### THE TASK
Work through the listing below and give again exactly the lines from the one with "Y68W beside target His68, Glu69 and His71." to the one with "The binder with F56D", both ends included. All other lines and all pictures stay out.

--*--

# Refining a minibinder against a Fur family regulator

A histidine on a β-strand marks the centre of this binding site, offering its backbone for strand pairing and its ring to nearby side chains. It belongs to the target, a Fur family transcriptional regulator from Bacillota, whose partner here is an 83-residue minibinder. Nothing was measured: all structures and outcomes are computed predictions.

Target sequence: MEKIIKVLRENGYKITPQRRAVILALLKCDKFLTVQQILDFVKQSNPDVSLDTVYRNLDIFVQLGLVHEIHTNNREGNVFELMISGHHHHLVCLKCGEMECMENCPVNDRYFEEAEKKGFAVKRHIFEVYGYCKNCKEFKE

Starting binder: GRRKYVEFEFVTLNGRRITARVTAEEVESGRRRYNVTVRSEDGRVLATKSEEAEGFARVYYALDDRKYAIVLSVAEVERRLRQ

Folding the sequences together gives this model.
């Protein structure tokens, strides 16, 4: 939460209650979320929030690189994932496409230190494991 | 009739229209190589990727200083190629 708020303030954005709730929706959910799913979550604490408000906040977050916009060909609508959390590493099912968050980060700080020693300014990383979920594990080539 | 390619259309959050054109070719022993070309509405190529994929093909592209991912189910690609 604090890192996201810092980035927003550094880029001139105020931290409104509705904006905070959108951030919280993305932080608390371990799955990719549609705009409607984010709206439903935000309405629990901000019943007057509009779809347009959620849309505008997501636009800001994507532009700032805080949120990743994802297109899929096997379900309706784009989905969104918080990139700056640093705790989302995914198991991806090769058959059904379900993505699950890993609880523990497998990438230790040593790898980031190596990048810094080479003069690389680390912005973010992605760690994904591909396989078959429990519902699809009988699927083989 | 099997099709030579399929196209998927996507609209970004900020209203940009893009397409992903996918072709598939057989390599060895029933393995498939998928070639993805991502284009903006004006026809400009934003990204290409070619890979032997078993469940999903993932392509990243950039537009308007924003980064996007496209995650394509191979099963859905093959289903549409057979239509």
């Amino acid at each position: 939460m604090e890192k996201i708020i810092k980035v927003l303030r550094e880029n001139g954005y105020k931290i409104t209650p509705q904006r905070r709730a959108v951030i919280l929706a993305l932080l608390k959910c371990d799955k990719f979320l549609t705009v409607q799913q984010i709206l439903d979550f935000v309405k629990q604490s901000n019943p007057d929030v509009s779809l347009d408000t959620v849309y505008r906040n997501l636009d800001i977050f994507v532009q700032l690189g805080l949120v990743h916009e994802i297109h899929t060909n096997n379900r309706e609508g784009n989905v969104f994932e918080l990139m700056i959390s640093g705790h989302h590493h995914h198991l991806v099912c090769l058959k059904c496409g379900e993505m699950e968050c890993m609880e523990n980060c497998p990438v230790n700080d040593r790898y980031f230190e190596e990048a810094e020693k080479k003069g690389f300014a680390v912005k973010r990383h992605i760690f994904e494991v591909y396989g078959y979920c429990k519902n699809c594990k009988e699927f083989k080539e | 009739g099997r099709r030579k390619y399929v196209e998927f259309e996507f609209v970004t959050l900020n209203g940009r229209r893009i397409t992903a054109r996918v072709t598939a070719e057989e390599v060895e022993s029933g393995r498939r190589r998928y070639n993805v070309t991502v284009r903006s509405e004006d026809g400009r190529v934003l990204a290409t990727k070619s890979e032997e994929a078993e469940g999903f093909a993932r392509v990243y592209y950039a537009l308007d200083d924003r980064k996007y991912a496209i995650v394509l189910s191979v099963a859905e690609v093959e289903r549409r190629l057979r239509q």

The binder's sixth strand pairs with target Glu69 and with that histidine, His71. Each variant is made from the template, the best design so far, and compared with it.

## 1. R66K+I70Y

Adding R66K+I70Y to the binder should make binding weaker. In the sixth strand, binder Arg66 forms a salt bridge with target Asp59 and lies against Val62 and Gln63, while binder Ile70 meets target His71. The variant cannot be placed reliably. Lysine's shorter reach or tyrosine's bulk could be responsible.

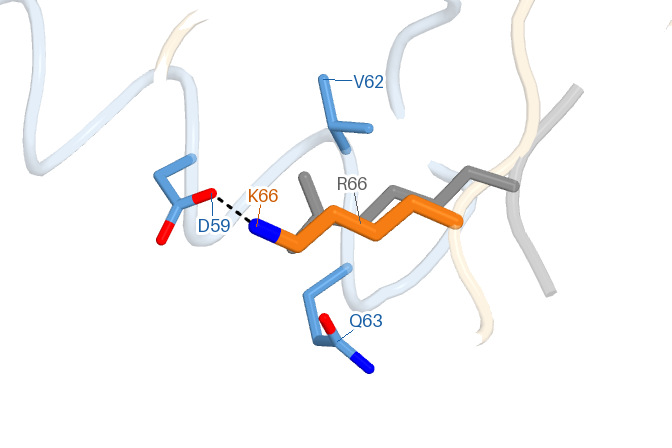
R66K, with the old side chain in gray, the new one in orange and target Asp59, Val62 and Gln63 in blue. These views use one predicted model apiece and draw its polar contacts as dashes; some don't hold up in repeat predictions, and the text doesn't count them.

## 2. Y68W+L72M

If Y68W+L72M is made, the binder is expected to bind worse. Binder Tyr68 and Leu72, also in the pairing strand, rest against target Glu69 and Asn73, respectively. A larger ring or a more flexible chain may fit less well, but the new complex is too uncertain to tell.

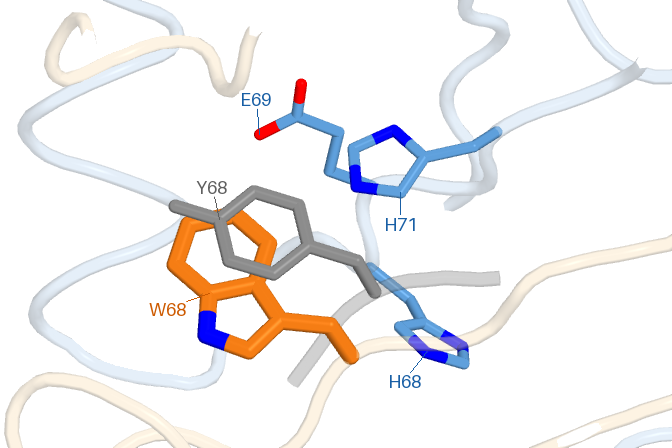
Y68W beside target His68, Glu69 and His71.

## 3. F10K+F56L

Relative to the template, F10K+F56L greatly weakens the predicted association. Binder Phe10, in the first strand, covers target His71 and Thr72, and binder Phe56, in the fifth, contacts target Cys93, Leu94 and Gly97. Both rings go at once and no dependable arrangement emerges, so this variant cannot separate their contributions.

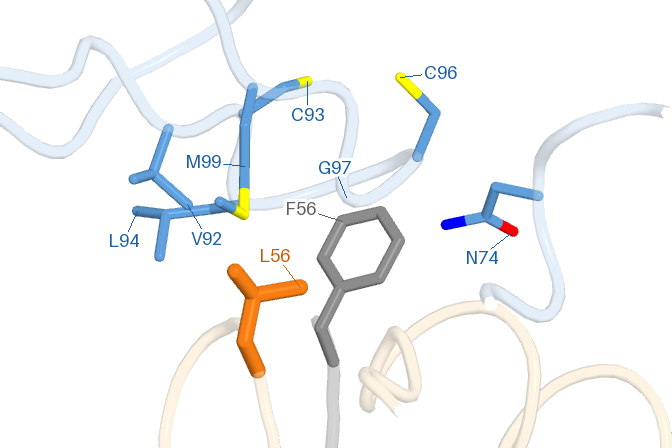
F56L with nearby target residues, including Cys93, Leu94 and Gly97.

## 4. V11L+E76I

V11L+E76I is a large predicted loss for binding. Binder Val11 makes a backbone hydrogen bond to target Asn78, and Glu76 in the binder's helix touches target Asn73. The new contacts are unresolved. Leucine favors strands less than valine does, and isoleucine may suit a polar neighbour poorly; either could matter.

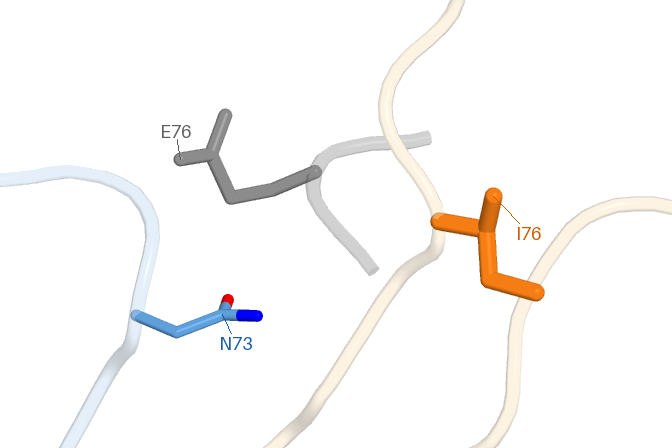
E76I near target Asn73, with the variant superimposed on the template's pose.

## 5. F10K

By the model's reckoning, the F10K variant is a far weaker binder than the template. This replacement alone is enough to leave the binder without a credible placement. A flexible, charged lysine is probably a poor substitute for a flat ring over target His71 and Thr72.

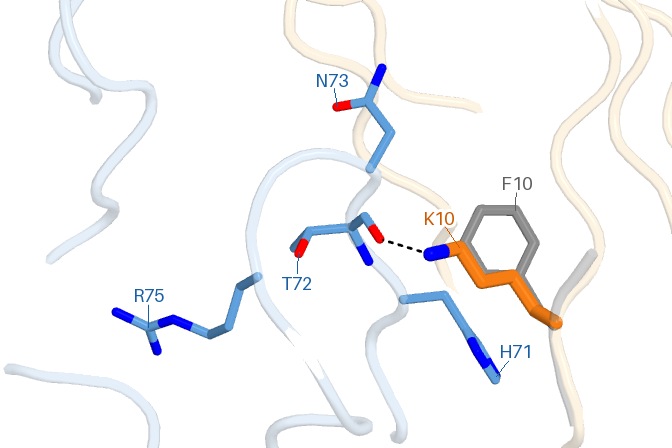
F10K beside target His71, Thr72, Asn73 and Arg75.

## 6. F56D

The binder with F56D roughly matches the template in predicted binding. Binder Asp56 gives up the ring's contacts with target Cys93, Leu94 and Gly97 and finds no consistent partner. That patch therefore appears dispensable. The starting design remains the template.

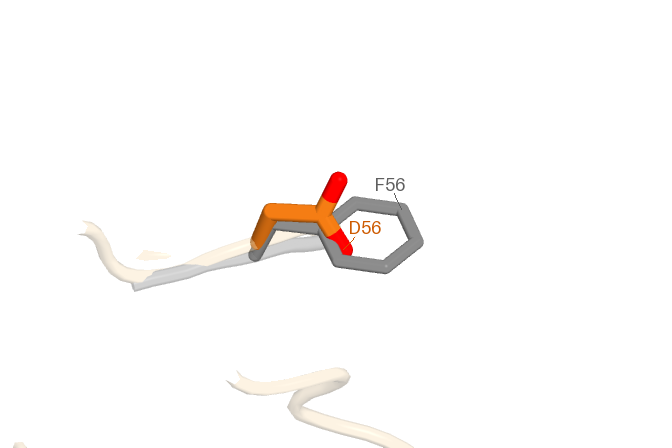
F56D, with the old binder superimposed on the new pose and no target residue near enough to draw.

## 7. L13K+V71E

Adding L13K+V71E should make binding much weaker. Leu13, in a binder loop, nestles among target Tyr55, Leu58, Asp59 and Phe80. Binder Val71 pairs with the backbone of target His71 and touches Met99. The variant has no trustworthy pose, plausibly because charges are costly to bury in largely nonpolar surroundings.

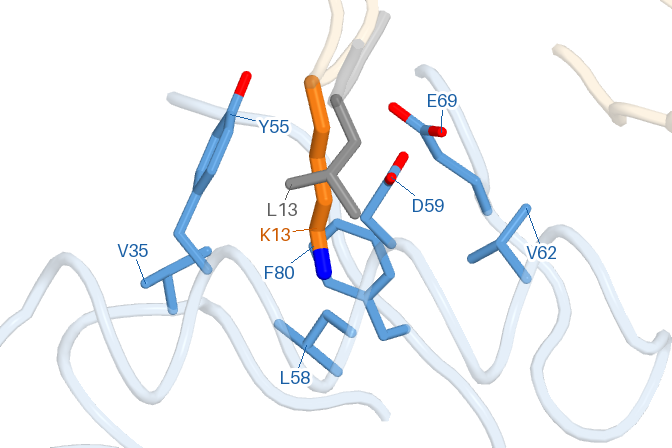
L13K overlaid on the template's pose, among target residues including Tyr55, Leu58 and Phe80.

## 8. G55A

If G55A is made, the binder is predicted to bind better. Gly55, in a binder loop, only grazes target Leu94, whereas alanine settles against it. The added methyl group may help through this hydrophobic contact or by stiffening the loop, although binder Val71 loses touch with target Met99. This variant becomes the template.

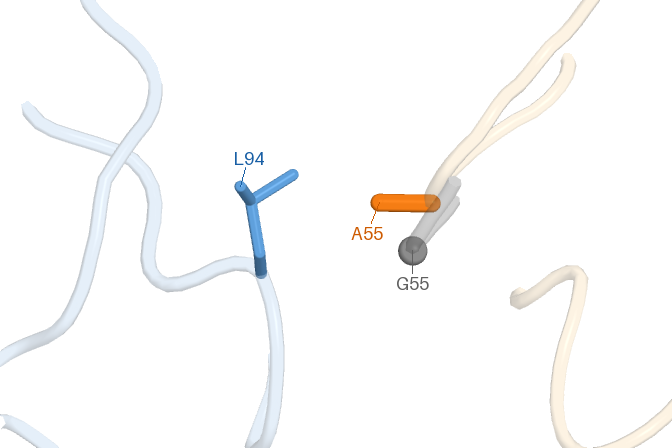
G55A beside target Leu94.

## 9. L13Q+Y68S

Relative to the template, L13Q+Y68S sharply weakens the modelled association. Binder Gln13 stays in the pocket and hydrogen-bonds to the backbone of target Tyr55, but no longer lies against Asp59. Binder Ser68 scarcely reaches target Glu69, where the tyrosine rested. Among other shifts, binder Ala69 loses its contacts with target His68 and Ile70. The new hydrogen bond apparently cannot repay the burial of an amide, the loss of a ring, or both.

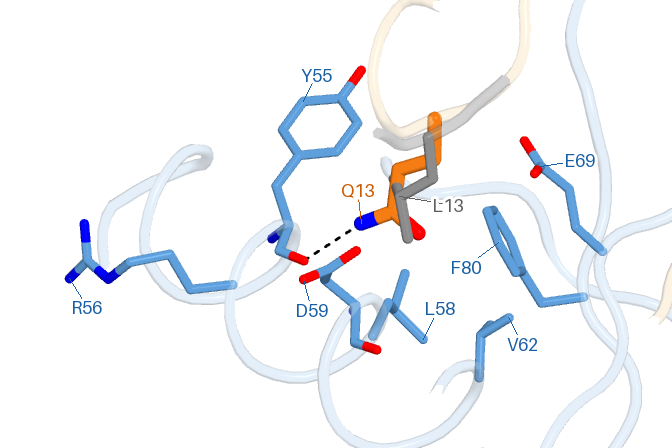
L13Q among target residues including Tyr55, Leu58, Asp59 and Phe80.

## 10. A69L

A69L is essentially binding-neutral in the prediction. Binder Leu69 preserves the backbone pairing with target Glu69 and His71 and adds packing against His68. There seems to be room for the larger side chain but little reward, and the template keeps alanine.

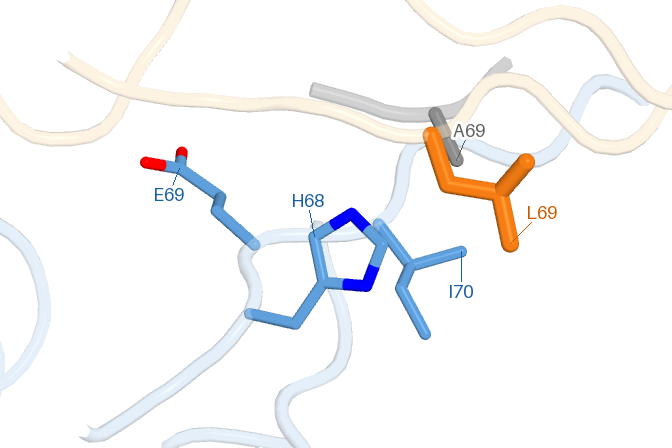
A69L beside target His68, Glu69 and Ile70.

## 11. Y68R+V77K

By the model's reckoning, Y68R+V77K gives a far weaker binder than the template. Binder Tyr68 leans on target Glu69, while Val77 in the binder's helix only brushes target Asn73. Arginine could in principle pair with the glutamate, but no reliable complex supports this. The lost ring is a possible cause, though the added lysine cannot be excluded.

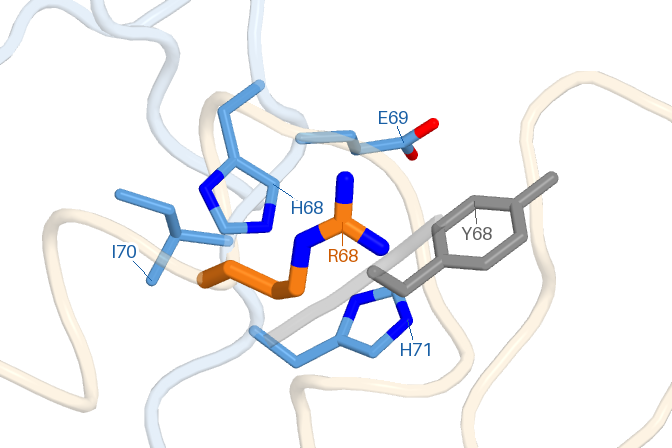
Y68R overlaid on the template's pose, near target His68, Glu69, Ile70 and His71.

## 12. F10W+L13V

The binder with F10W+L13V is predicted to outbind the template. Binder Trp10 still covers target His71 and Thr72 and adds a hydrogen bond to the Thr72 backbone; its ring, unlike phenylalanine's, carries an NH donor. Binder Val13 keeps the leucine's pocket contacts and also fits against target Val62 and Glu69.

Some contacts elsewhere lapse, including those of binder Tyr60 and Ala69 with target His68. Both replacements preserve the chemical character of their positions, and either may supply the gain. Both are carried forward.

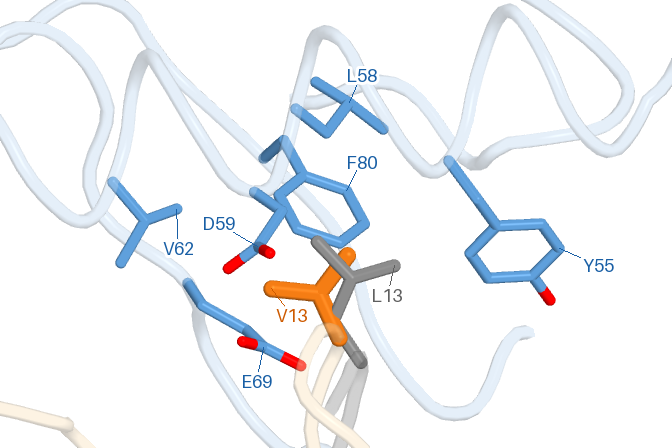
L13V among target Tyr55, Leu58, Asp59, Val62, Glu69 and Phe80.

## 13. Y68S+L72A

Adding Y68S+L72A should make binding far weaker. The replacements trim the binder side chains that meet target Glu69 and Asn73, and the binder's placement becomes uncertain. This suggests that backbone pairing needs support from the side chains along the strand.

--*--

### OUTPUT FOR THIS TASK
Y68W beside target His68, Glu69 and His71.

## 3. F10K+F56L

Relative to the template, F10K+F56L greatly weakens the predicted association. Binder Phe10, in the first strand, covers target His71 and Thr72, and binder Phe56, in the fifth, contacts target Cys93, Leu94 and Gly97. Both rings go at once and no dependable arrangement emerges, so this variant cannot separate their contributions.

F56L with nearby target residues, including Cys93, Leu94 and Gly97.

## 4. V11L+E76I

V11L+E76I is a large predicted loss for binding. Binder Val11 makes a backbone hydrogen bond to target Asn78, and Glu76 in the binder's helix touches target Asn73. The new contacts are unresolved. Leucine favors strands less than valine does, and isoleucine may suit a polar neighbour poorly; either could matter.

E76I near target Asn73, with the variant superimposed on the template's pose.

## 5. F10K

By the model's reckoning, the F10K variant is a far weaker binder than the template. This replacement alone is enough to leave the binder without a credible placement. A flexible, charged lysine is probably a poor substitute for a flat ring over target His71 and Thr72.

F10K beside target His71, Thr72, Asn73 and Arg75.

## 6. F56D

The binder with F56D roughly matches the template in predicted binding. Binder Asp56 gives up the ring's contacts with target Cys93, Leu94 and Gly97 and finds no consistent partner. That patch therefore appears dispensable. The starting design remains the template.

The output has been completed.